I found this was a particular issue when I was a Recruitment Manager in the IT sector where there was a shortage of women entering the industry. This caused problems in some areas where, in roles which were client facing, requiring employees to build relationships and diffuse conflict situations in order to deliver on key accounts, it was widely acknowledged that women were better placed to succeed as they tended to possess the skills and behavioural qualities required. Is positive discrimination sometimes the only way to ensure equality and in turn, balance?  I don’t have the answers however my point is this – we all perform better when we are in the company of our metaphorical ‘other half’.  At the risk of reverting to gender stereotypes, male employees temper the emotional intensity of women and in turn, female employees can diffuse some of the aggression that comes with a concentration of testosterone.

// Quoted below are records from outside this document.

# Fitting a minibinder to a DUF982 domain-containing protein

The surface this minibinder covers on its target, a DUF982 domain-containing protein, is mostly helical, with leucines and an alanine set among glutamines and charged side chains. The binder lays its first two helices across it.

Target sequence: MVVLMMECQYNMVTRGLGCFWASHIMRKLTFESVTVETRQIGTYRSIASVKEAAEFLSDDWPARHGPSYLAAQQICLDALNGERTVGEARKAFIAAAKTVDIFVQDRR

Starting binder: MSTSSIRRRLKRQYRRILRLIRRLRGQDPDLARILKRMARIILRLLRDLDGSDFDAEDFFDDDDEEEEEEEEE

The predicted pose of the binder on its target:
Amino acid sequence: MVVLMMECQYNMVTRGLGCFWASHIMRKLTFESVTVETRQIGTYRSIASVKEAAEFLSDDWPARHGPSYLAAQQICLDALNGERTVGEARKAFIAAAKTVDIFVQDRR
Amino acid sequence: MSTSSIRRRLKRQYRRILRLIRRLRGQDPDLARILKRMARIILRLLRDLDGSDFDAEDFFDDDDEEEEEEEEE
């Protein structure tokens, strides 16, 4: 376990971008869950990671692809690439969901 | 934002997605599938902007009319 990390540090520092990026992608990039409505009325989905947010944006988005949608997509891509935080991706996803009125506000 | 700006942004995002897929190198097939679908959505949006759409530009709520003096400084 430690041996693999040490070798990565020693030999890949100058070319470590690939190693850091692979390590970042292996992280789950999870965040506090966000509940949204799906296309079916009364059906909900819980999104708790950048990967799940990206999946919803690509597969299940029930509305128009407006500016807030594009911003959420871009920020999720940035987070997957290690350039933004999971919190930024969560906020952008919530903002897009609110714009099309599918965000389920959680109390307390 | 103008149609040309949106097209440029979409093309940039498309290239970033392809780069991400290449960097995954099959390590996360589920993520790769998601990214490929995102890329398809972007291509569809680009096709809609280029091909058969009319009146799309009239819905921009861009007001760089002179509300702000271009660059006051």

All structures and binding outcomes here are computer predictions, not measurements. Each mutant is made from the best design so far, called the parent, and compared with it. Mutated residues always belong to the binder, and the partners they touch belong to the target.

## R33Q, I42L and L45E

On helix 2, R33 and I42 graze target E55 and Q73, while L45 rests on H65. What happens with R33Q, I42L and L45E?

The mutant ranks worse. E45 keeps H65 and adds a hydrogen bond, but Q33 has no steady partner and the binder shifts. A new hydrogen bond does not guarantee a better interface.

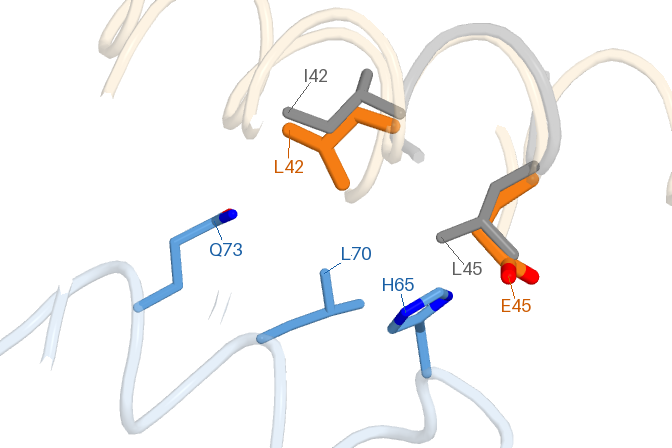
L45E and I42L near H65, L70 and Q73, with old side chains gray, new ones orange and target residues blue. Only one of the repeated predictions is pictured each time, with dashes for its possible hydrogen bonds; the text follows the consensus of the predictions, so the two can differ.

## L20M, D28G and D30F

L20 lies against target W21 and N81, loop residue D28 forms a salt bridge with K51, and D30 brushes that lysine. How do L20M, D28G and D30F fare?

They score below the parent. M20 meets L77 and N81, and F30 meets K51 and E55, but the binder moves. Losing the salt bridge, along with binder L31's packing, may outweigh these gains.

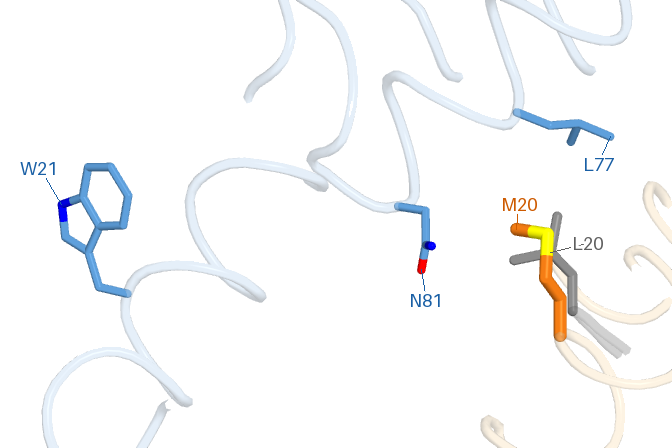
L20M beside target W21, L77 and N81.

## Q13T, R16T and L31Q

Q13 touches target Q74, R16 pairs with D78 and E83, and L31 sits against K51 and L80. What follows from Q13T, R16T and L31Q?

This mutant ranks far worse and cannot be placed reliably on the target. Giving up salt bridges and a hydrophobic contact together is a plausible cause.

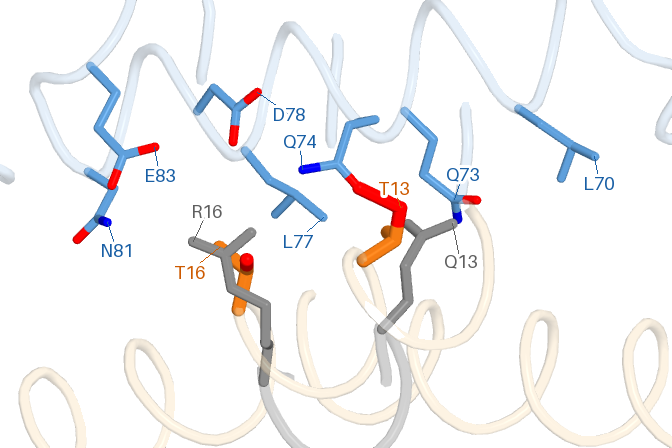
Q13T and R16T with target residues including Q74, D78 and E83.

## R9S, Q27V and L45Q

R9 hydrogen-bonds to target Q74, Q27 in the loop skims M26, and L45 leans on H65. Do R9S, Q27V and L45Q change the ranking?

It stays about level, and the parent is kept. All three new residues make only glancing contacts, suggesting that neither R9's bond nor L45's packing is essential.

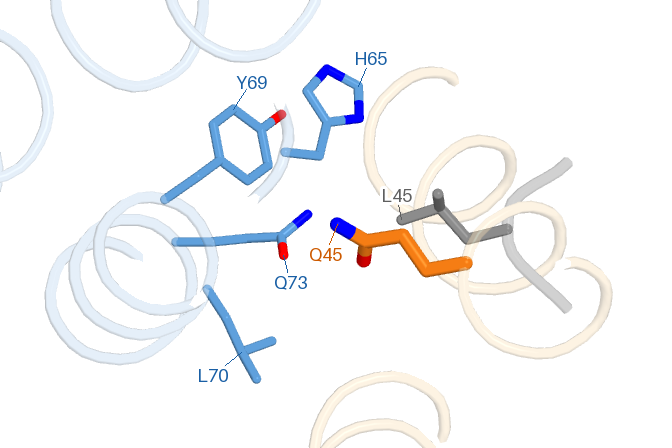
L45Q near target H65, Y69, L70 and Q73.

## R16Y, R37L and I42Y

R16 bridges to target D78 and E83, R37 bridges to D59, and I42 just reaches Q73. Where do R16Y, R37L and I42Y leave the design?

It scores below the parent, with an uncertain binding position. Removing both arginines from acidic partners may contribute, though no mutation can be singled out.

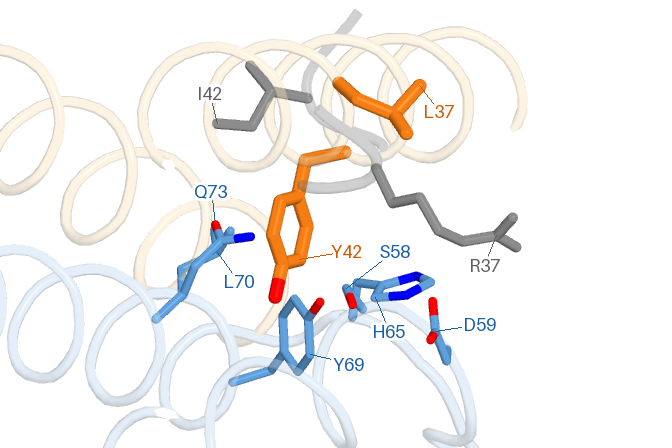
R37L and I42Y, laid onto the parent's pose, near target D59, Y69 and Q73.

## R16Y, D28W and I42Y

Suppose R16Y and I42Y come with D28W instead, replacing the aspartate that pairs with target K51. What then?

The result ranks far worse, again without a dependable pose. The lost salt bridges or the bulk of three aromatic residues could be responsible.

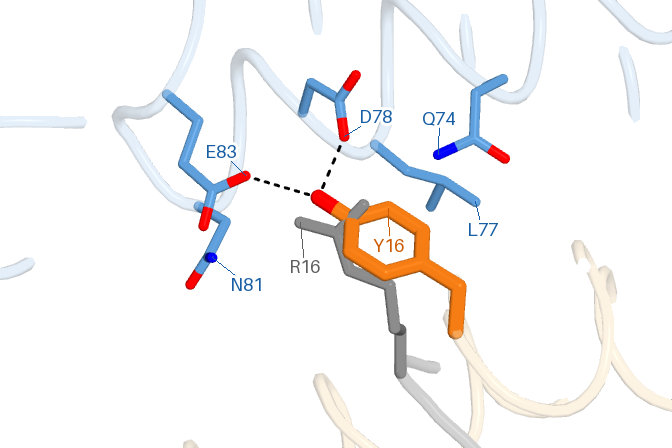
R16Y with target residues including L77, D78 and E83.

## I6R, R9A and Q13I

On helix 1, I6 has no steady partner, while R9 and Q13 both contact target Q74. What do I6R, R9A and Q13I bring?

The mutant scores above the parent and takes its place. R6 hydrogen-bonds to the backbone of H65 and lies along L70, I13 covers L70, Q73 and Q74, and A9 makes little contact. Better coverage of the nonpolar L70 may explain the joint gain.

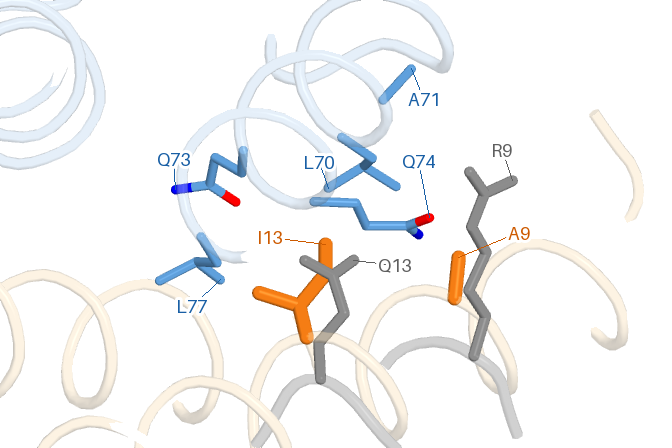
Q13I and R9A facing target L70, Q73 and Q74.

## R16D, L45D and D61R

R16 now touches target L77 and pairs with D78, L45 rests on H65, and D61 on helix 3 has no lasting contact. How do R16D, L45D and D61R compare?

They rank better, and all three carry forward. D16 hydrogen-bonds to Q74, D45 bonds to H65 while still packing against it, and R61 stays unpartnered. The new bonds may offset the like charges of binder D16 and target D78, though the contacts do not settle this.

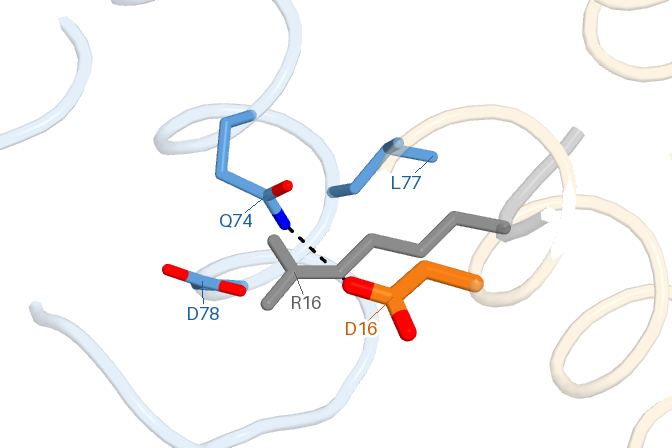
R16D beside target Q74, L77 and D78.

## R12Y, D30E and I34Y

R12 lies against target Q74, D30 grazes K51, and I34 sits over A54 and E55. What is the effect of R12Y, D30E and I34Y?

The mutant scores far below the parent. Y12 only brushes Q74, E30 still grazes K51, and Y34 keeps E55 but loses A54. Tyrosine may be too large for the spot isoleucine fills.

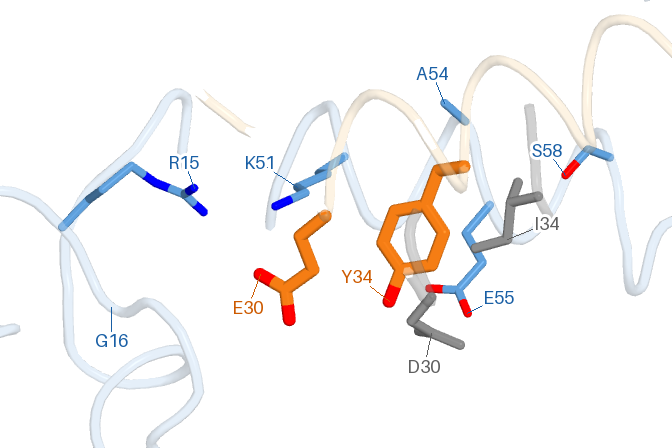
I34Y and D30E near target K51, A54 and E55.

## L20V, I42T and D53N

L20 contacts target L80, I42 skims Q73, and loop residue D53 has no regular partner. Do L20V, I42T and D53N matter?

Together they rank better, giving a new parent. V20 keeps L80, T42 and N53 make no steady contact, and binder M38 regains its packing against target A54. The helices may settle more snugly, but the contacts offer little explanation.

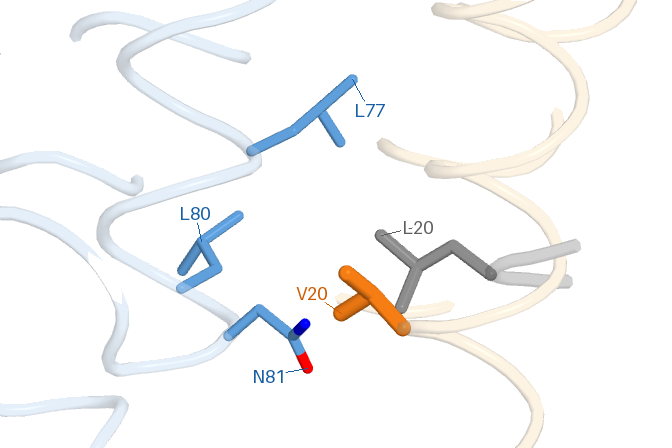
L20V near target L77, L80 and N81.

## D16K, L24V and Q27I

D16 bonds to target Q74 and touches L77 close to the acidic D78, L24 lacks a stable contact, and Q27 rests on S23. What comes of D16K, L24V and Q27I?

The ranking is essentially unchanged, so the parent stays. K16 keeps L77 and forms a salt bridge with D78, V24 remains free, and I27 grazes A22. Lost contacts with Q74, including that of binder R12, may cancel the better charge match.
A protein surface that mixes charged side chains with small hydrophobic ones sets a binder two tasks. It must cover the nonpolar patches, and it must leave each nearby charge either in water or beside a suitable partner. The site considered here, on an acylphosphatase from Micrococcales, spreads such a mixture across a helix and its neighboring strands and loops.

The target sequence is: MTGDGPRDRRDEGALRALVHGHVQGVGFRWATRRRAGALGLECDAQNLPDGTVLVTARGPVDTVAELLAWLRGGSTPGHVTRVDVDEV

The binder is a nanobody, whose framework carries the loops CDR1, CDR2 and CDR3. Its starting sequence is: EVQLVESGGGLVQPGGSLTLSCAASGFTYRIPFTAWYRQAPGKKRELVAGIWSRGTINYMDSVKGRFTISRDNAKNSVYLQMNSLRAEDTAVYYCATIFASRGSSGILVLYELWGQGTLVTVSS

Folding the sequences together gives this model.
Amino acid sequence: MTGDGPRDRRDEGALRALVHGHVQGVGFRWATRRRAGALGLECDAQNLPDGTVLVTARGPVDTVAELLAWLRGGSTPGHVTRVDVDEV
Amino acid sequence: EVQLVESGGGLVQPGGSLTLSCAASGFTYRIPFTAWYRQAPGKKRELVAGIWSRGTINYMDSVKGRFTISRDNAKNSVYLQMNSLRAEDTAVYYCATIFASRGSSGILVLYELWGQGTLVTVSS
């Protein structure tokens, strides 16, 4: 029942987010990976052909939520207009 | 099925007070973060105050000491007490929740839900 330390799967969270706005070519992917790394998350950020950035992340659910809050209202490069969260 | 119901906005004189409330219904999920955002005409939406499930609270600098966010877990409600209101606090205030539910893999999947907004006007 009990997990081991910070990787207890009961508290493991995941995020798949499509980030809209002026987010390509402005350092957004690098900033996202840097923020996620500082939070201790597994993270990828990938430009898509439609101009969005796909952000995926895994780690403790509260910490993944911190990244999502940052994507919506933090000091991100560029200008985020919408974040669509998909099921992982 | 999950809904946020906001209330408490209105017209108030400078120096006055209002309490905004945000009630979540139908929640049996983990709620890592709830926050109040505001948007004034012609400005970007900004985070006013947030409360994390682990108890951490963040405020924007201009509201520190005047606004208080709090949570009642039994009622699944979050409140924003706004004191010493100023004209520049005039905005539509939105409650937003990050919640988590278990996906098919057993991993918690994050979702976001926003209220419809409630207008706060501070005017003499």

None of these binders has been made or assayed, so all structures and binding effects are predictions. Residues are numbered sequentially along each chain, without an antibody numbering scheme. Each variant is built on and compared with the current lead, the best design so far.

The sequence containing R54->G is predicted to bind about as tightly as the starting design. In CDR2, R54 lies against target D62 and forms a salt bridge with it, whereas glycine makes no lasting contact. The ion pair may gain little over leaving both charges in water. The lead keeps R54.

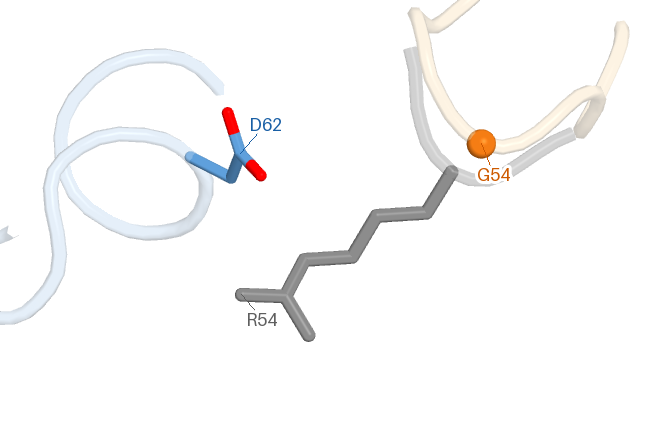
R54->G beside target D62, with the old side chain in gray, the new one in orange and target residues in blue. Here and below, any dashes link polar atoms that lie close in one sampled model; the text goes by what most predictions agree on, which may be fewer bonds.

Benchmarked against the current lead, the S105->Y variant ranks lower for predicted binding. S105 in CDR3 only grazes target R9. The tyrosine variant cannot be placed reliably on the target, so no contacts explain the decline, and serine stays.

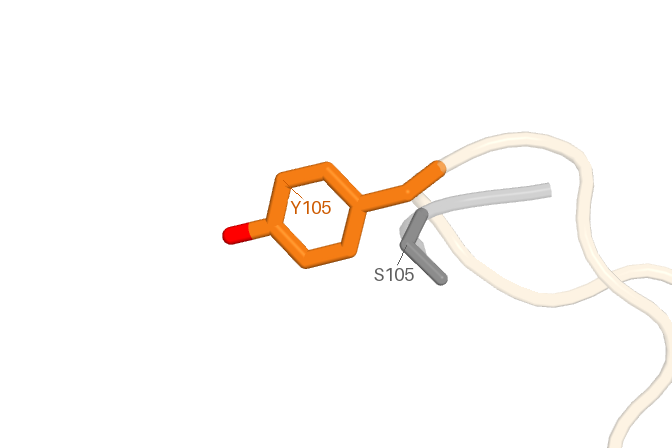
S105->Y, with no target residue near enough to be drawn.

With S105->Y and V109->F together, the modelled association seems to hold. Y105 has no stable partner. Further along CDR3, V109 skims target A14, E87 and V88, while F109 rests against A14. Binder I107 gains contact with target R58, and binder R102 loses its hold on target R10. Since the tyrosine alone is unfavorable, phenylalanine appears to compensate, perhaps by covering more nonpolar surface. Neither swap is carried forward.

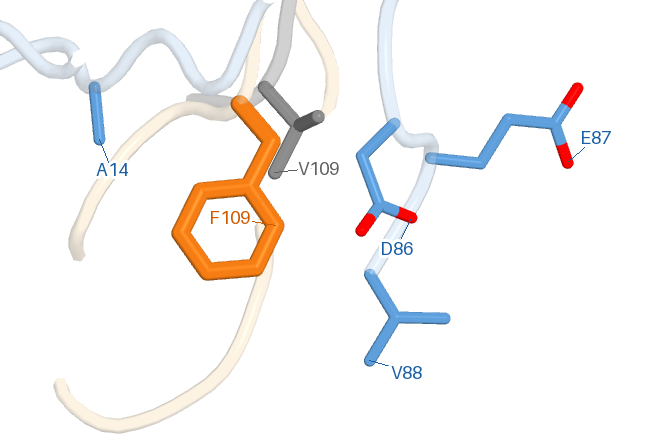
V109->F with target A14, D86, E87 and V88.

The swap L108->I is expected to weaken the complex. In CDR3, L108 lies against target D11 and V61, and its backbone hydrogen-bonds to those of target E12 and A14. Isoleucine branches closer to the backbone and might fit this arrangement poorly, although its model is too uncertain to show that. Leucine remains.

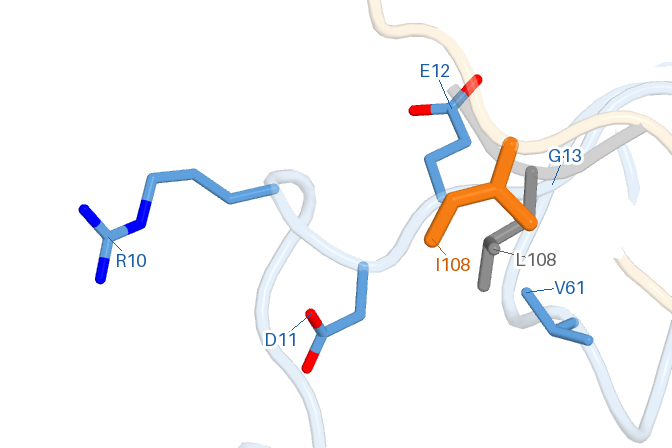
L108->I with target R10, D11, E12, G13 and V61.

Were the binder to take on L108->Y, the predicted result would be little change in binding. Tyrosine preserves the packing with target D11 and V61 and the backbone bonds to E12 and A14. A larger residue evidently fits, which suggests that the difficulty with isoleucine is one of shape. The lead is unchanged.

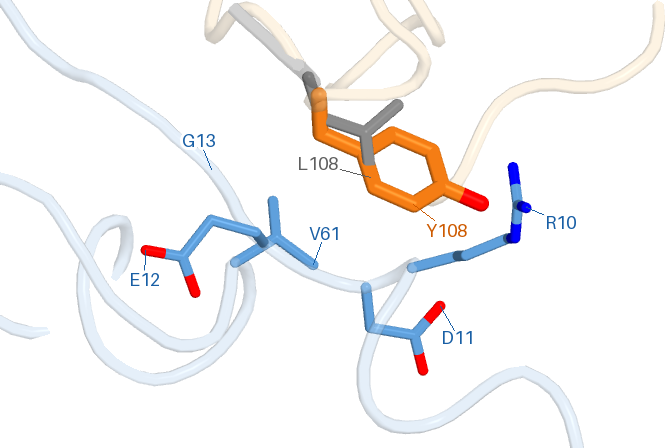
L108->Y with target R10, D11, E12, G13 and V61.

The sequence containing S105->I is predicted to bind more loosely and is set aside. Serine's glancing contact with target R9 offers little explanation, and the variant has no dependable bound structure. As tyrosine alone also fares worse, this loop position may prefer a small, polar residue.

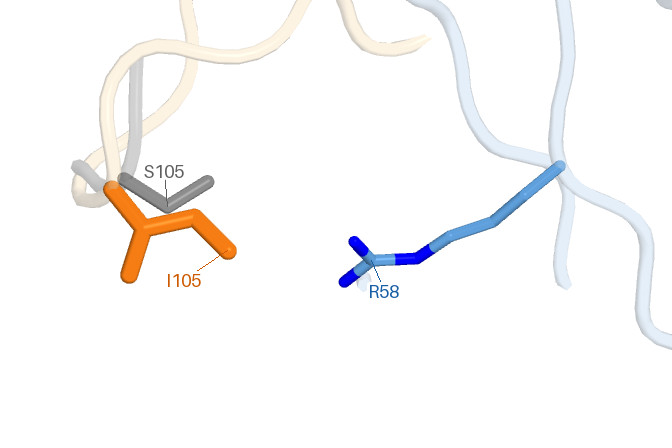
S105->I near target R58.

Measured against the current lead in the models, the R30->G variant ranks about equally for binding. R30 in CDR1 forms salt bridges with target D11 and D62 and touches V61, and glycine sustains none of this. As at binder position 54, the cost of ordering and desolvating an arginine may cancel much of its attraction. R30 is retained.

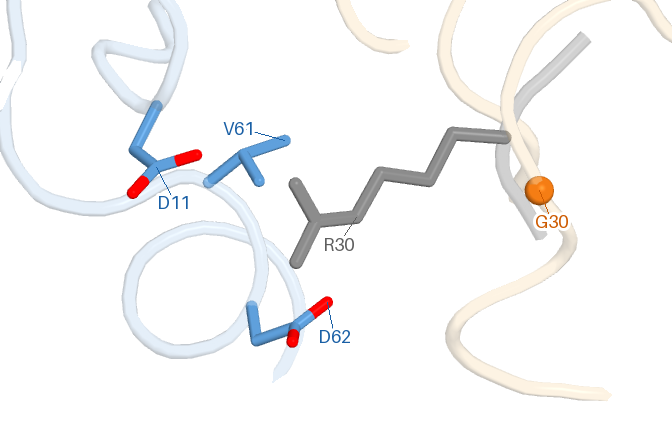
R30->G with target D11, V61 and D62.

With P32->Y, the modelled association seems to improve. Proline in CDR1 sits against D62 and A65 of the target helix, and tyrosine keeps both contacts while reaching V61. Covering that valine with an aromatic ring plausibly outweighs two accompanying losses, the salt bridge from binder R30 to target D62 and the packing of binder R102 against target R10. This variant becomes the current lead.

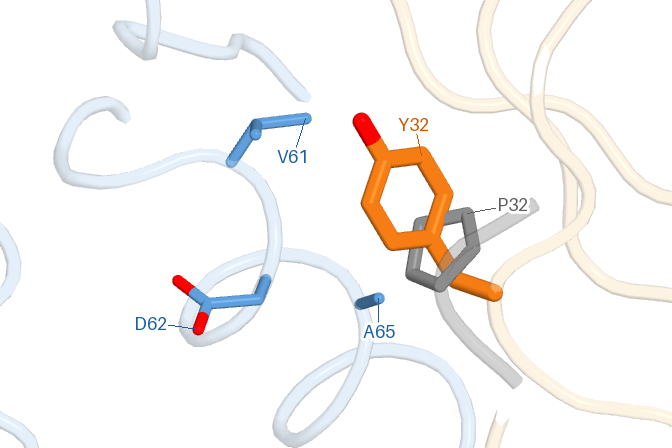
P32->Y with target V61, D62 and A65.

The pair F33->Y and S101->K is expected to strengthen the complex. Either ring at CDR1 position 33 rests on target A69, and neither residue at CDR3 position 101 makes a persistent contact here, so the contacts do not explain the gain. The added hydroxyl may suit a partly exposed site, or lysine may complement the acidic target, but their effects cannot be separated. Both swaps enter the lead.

Take my son’s nursery as an example. The balance has been disturbed in the last month by older children starting school (of which there were 4 girls), now leaving the boys in the majority. I received a note last night informing us that they are now having issues with the increasing tendency to play games involving guns and weapons and accompanying language – the words ‘kill’ and ‘dead’ are creeping in – the children are 3?!!!!).  An interesting insight into the nature/nurture debate perhaps but certainly an illustration of my point – by ensuring that there is an equal balance of genders, we bring out the best in each other and each bring different strengths to the equation.

I am interested to know what companies are doing to attract more female candidates (if indeed they have a policy to do so).  What are the best attraction techniques to ensure that there is a representation of both genders amongst applicants?

Until we eventually hire another female, I will continue my efforts to bring out the feminine side in my colleagues. In the meantime, I heard an interesting piece of news recently. Research in the US has discovered that groups of male mice, when in the company of just one female, are able to sing in perfect harmony….what an interesting thought!

  • Is positive discrimination sometimes the only way to ensure equality and in turn, balance?
  • What are companies doing to attract more female employees?
  • What are the best attraction techniques to ensure an equal representation amongst applicants?